[EXERCISE OBJECTIVE]:
Work out how many lines in the data that follows contain "harm". Write nothing but the number.

______

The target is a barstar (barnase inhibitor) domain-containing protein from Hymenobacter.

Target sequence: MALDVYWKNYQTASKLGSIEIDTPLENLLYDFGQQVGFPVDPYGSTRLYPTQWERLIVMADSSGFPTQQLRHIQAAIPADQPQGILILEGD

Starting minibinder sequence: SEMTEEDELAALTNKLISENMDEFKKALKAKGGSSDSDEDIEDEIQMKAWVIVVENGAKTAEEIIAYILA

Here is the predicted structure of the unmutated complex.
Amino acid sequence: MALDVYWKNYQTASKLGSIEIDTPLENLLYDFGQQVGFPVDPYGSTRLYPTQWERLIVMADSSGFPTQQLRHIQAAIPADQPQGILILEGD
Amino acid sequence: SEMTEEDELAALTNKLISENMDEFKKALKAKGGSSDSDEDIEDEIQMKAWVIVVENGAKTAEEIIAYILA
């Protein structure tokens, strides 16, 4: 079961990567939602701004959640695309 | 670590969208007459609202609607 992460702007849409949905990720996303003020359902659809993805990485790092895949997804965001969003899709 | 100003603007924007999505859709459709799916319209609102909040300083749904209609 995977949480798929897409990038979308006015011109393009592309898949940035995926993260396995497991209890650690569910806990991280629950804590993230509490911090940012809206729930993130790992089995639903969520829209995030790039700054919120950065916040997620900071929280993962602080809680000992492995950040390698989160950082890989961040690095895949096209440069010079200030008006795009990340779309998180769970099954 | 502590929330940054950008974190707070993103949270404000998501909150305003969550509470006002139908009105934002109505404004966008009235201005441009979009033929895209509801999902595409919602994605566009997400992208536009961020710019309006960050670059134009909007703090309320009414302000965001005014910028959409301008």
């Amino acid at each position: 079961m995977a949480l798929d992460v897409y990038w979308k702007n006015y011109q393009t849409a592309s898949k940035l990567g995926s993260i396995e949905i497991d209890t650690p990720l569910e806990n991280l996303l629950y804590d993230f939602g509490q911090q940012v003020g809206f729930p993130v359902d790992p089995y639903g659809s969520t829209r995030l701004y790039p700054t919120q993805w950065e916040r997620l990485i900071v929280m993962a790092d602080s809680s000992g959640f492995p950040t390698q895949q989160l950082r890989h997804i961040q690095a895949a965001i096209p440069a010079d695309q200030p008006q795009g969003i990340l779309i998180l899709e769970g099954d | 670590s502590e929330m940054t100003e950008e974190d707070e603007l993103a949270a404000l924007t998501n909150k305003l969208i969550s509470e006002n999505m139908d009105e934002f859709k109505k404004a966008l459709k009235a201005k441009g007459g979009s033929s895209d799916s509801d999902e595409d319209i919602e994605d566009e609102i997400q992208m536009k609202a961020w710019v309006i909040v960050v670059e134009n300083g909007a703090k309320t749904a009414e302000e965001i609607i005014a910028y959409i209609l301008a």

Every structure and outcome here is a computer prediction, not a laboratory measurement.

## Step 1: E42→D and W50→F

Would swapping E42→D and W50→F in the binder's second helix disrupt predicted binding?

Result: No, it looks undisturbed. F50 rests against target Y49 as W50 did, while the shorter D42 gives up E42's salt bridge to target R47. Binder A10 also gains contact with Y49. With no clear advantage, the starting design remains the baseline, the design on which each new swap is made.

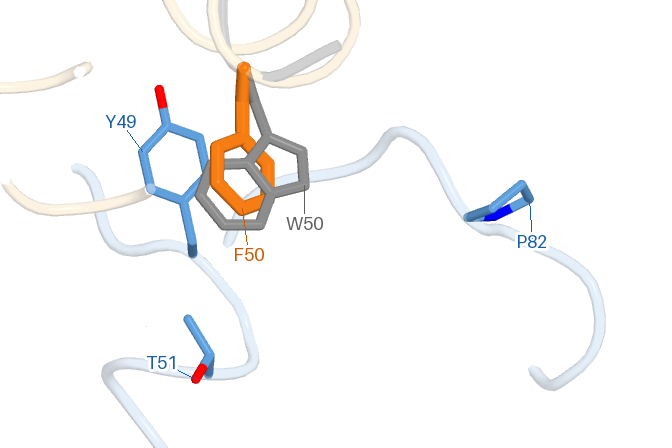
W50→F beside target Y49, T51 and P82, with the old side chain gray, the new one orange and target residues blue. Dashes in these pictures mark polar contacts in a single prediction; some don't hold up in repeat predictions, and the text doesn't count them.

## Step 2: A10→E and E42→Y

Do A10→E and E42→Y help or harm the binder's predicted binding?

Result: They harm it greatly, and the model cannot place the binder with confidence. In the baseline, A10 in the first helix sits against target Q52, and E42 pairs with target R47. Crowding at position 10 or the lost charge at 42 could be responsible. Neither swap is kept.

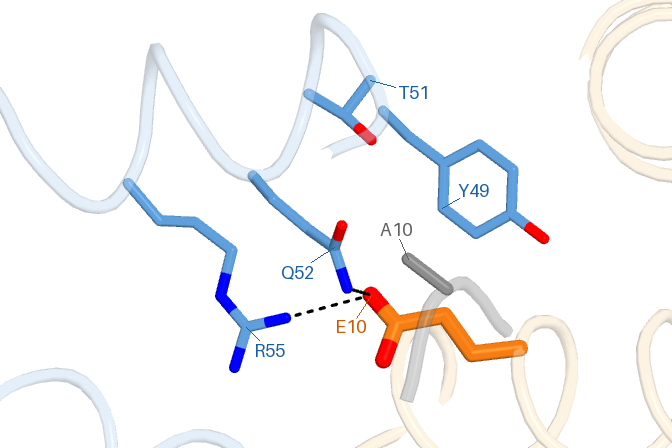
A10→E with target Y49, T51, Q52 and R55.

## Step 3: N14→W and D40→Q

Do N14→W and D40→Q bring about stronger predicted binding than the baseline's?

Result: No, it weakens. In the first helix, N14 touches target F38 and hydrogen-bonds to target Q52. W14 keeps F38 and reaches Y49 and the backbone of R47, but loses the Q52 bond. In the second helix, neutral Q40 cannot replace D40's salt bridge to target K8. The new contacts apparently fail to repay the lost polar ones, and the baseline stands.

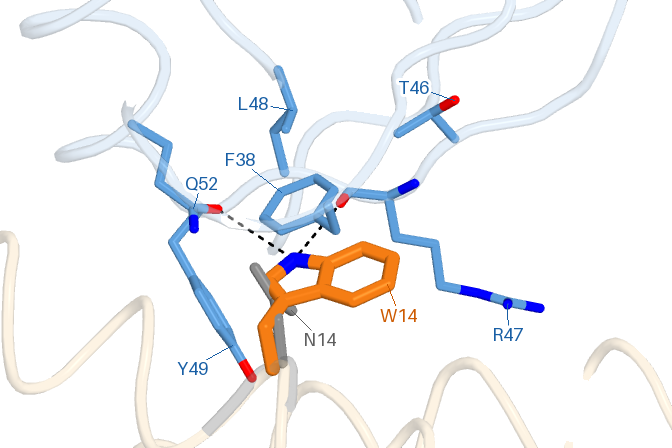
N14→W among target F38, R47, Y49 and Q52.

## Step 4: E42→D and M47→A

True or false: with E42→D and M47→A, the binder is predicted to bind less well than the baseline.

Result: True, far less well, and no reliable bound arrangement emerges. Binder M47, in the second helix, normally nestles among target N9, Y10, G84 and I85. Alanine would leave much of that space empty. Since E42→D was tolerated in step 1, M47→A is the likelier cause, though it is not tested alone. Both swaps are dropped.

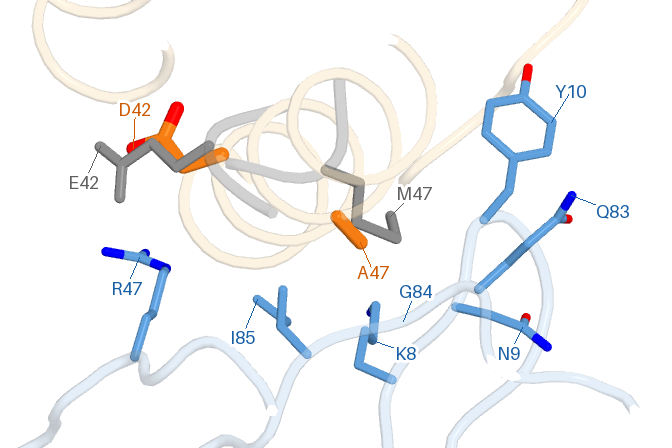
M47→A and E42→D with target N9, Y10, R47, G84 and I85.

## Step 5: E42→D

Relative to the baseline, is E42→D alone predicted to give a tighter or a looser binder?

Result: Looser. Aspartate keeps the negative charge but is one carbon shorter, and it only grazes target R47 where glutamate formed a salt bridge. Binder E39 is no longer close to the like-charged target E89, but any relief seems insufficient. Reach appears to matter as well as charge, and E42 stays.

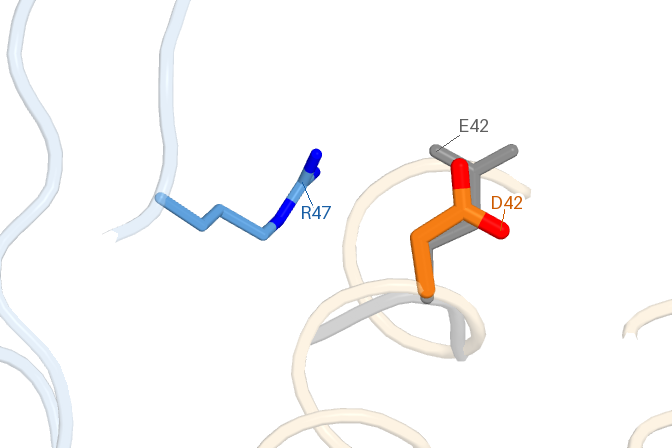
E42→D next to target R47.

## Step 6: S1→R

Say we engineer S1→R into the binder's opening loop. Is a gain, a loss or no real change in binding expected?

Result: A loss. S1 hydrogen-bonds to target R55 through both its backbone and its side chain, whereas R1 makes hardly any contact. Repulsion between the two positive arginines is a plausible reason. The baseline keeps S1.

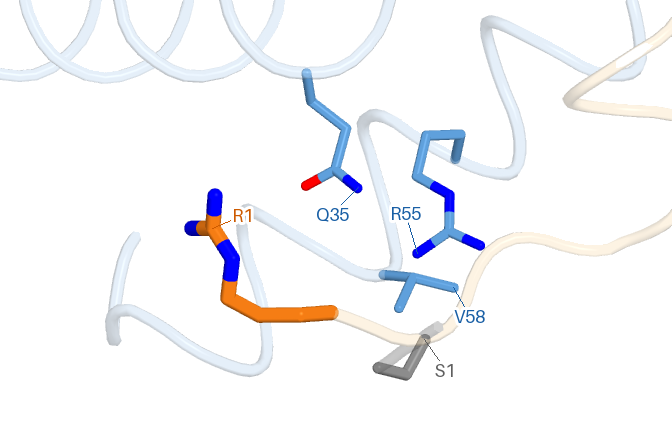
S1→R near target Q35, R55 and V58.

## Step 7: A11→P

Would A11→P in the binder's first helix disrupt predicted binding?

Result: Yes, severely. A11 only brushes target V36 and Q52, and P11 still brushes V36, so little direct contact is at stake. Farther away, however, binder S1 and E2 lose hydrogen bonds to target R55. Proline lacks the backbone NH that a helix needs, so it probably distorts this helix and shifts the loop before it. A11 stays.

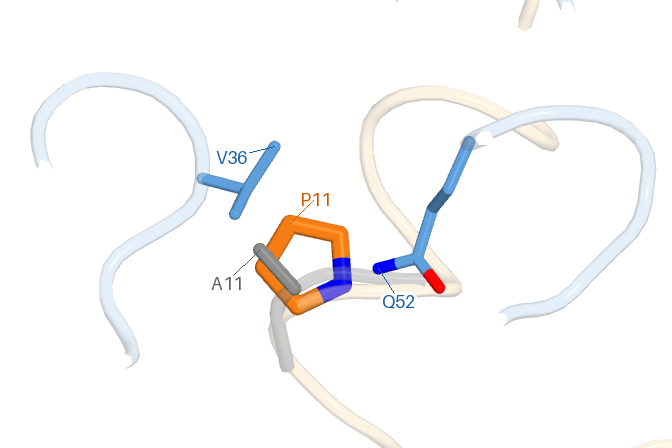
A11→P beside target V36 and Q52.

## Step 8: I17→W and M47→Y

______

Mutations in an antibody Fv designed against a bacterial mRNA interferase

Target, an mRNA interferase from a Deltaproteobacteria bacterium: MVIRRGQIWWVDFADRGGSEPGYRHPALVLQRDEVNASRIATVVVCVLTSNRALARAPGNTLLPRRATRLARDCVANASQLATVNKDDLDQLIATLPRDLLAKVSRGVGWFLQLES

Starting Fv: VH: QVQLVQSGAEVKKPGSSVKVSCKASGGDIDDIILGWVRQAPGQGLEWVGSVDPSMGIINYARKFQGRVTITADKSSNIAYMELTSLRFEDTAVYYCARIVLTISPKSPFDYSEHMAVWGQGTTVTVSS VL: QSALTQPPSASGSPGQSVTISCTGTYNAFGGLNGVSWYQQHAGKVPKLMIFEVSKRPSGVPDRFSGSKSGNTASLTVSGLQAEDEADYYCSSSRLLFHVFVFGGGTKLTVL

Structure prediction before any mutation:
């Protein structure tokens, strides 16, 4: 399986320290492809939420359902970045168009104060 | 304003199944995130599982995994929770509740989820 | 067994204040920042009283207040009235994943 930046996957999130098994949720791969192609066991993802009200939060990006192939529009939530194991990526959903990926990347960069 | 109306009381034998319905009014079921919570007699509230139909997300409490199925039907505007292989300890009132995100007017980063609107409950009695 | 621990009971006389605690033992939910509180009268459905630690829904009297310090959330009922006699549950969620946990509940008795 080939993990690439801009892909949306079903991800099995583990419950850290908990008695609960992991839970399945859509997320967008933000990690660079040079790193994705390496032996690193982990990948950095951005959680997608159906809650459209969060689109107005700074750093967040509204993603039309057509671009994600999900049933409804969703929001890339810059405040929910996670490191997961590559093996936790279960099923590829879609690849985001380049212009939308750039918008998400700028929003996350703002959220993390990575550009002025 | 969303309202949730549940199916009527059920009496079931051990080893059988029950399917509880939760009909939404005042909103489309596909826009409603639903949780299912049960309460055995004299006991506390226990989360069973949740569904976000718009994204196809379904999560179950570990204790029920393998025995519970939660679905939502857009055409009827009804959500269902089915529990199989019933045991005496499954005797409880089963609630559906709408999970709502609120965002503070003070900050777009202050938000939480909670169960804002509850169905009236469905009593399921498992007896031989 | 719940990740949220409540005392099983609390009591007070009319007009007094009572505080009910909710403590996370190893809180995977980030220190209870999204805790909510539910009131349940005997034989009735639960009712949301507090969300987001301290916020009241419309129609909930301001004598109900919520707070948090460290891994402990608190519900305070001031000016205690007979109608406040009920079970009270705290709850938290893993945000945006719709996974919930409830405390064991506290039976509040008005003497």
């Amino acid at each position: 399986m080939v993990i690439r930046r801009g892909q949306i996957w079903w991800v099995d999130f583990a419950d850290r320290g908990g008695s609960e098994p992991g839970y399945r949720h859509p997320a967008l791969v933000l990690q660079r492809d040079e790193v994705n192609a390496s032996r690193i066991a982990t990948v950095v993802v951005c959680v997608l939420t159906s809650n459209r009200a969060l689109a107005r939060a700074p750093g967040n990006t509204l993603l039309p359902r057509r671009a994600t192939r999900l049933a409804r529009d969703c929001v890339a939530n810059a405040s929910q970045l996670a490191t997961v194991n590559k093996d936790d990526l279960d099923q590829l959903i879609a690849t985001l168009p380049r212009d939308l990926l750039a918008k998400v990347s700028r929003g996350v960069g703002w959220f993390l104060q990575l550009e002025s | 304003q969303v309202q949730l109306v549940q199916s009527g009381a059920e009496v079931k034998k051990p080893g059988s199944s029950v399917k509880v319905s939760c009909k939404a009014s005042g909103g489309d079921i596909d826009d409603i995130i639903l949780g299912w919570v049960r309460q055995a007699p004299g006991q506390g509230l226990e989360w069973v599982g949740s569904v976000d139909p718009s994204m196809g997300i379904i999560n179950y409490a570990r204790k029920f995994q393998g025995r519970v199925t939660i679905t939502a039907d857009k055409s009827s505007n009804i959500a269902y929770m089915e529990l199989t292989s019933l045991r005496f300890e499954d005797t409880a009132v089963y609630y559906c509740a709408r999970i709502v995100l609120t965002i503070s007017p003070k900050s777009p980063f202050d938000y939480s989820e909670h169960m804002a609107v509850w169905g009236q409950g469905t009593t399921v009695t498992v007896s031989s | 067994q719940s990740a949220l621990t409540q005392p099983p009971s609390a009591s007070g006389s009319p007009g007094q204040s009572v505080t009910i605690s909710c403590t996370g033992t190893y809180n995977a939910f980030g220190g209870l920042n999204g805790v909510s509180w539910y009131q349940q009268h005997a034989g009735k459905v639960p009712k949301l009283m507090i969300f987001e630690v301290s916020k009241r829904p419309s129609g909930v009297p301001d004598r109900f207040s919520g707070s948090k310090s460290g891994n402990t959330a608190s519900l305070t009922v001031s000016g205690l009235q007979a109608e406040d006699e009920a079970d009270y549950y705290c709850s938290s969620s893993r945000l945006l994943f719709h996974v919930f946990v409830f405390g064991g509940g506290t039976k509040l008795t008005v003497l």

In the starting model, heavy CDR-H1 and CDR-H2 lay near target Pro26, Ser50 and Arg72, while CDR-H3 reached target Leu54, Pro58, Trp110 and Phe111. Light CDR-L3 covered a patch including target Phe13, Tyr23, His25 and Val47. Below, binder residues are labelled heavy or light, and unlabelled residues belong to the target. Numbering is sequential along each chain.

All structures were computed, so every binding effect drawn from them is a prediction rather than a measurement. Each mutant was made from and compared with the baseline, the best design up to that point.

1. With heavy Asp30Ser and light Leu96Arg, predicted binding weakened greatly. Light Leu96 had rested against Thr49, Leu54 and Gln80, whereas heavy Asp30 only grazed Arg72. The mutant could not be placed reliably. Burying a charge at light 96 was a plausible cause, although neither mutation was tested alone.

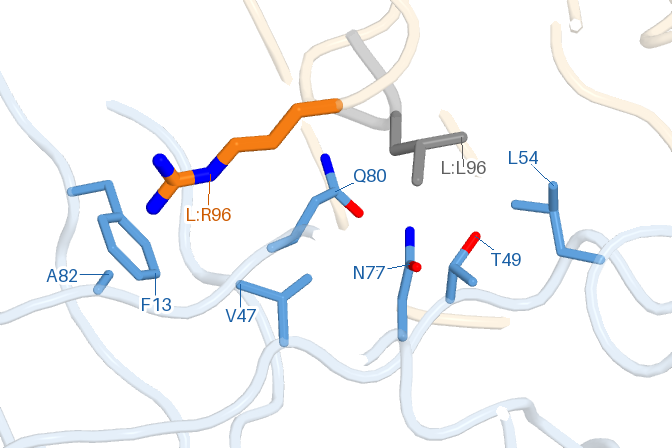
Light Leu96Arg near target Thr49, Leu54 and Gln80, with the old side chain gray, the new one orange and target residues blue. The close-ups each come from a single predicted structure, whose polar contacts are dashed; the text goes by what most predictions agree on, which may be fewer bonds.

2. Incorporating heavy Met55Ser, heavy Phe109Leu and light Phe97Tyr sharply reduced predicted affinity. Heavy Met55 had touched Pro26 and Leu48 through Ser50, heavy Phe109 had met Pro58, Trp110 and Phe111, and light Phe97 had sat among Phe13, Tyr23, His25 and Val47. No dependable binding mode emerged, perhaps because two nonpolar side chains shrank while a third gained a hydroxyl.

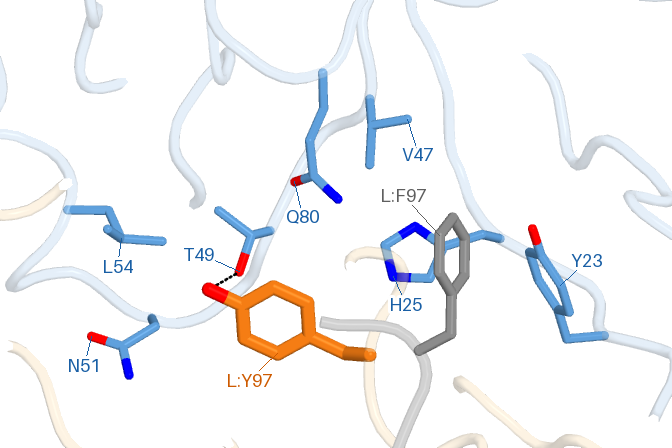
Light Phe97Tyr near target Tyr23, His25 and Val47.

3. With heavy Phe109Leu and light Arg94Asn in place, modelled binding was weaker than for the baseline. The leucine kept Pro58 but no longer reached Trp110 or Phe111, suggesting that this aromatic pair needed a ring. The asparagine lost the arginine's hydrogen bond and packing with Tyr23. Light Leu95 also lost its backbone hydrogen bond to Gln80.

______

[RESULT]:
2